The future of business practice after Covid-19
I wrote last week suggesting that universal business practice and operations might change once the Covid-19 threat is over. I had in mind when I wrote the piece whether working from home, aided with new technology, would catch on and become the norm allowing companies and businesses to cut down on their overheads and improve profits.
Reading a piece by Chad Bray in the South China Morning Post today I see Mr. Bray is thinking much on the same lines although he has taken my thinking much further by mentioning business investment in more expansive terms.
His article which carried the heading, ‘Will business investing ever return to normal after the coronavius pandemic changed everything?”
Here are just a few extracts of what Mr.; Bray had to say, quote:
“The global economy is teetering on the brink of a historically deep recession as tens of millions of people find themselves out of work and hundreds of millions more are trapped at home as major cities from New York to Singapore implement strict measures to try to control the coronavirus pandemic.

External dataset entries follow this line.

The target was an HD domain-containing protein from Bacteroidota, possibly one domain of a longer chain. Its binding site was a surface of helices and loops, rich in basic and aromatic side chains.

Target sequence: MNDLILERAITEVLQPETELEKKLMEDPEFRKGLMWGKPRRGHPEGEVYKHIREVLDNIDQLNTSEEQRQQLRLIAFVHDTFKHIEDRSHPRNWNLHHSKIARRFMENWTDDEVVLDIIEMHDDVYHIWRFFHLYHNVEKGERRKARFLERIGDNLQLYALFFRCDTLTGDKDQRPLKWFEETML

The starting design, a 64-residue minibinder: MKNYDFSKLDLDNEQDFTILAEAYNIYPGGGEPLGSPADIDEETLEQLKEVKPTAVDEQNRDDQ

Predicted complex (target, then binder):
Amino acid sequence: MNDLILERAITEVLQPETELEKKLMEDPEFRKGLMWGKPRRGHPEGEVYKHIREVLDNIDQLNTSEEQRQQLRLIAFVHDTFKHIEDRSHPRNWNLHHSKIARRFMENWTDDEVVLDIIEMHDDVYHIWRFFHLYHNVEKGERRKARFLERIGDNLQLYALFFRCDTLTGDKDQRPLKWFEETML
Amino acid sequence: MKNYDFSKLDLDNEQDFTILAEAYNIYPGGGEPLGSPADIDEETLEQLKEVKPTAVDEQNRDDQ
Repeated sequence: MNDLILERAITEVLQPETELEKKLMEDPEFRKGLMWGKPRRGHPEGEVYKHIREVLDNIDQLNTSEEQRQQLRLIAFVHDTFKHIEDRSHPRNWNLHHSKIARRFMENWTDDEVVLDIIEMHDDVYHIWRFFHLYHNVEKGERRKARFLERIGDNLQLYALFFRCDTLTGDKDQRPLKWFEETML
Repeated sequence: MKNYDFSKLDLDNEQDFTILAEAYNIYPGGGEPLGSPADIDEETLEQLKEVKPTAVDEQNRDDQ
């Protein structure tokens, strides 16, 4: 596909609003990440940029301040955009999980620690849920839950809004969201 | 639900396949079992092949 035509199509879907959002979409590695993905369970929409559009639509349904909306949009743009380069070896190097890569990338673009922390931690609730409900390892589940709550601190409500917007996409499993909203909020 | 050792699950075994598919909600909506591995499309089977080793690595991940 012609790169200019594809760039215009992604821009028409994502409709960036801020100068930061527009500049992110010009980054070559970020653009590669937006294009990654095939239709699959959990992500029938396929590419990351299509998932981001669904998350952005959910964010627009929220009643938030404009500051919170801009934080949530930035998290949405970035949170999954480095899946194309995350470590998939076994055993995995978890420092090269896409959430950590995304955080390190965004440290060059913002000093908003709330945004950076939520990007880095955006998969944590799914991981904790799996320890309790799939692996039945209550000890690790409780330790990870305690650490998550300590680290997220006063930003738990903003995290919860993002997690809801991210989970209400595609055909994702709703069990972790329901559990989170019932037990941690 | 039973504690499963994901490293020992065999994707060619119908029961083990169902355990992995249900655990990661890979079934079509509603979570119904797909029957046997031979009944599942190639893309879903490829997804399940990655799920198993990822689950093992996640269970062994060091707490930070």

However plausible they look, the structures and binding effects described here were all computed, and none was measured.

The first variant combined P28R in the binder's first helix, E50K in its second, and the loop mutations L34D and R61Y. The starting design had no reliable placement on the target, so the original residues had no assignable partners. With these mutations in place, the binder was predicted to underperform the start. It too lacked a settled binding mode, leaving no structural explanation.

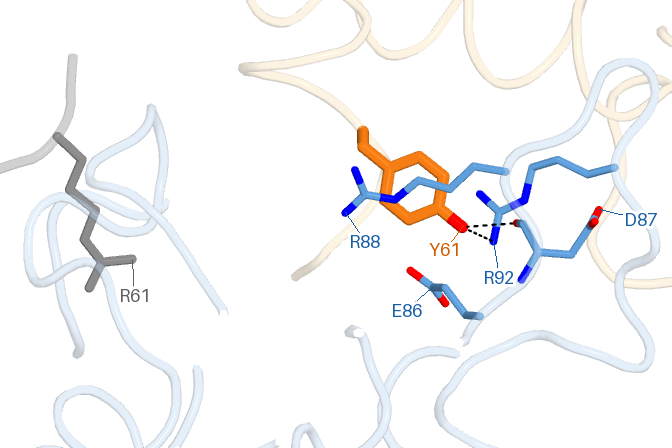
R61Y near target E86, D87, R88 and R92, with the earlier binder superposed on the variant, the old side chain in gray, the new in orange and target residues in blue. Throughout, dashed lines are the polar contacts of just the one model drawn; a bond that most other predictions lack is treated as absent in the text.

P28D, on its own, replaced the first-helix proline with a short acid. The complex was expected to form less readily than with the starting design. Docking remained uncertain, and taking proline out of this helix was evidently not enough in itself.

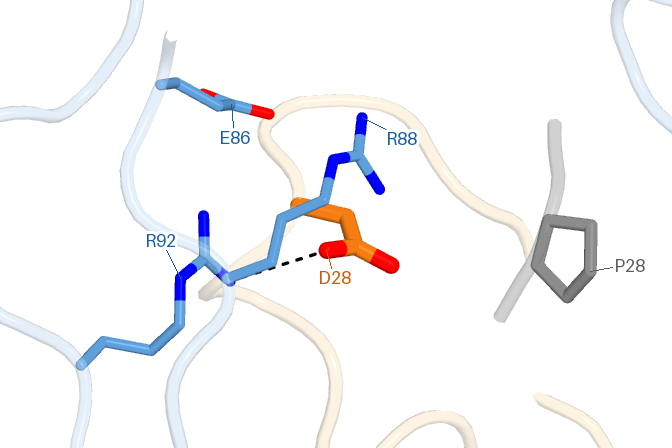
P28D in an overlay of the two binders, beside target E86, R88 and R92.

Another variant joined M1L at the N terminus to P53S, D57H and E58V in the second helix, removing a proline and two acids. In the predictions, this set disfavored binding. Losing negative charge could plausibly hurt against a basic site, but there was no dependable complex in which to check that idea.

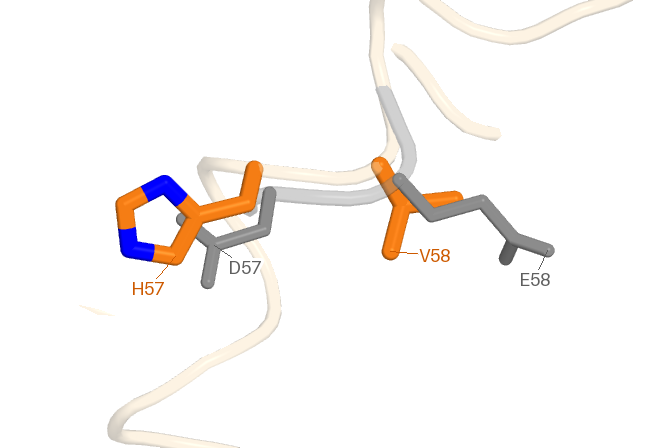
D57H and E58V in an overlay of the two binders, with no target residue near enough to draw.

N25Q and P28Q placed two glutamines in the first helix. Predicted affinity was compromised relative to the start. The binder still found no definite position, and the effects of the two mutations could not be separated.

“The resulting strain on businesses spawned wild gesticulations in financial markets " the S&P 500 plummeted as much as 34 per cent from its all-time high set nearly two months ago " and left many investors unsure where to put their money.
“Even if markets rally sharply when containment measures are lifted, the world may never be the same, requiring investors to rethink their bets on the future and companies to reconsider their business models, analysts and investment strategists said.
"What we are doing is subjecting a major part of the global population to a completely different lifestyle. If we do this for a few months, folks are going to get used to it," Lee said. "Depending on how long these containment measures are in place, is it long enough that economic prospects for some companies that are at risk today may continue to be irreversibly changed over the longer term."
“The coronavirus, known as SARS-CoV-2, has infected more than 1.8 million people around the globe since the first cases emerged in November. It has severely disrupted industries from airlines to car makers as fewer people are travelling and factories are closed during the health crisis.
The International Monetary Fund, which is expected to unveil its latest world economic outlook on Tuesday, said last week that it forecasts a global recession as bad or worse than the global financial crisis in 2008.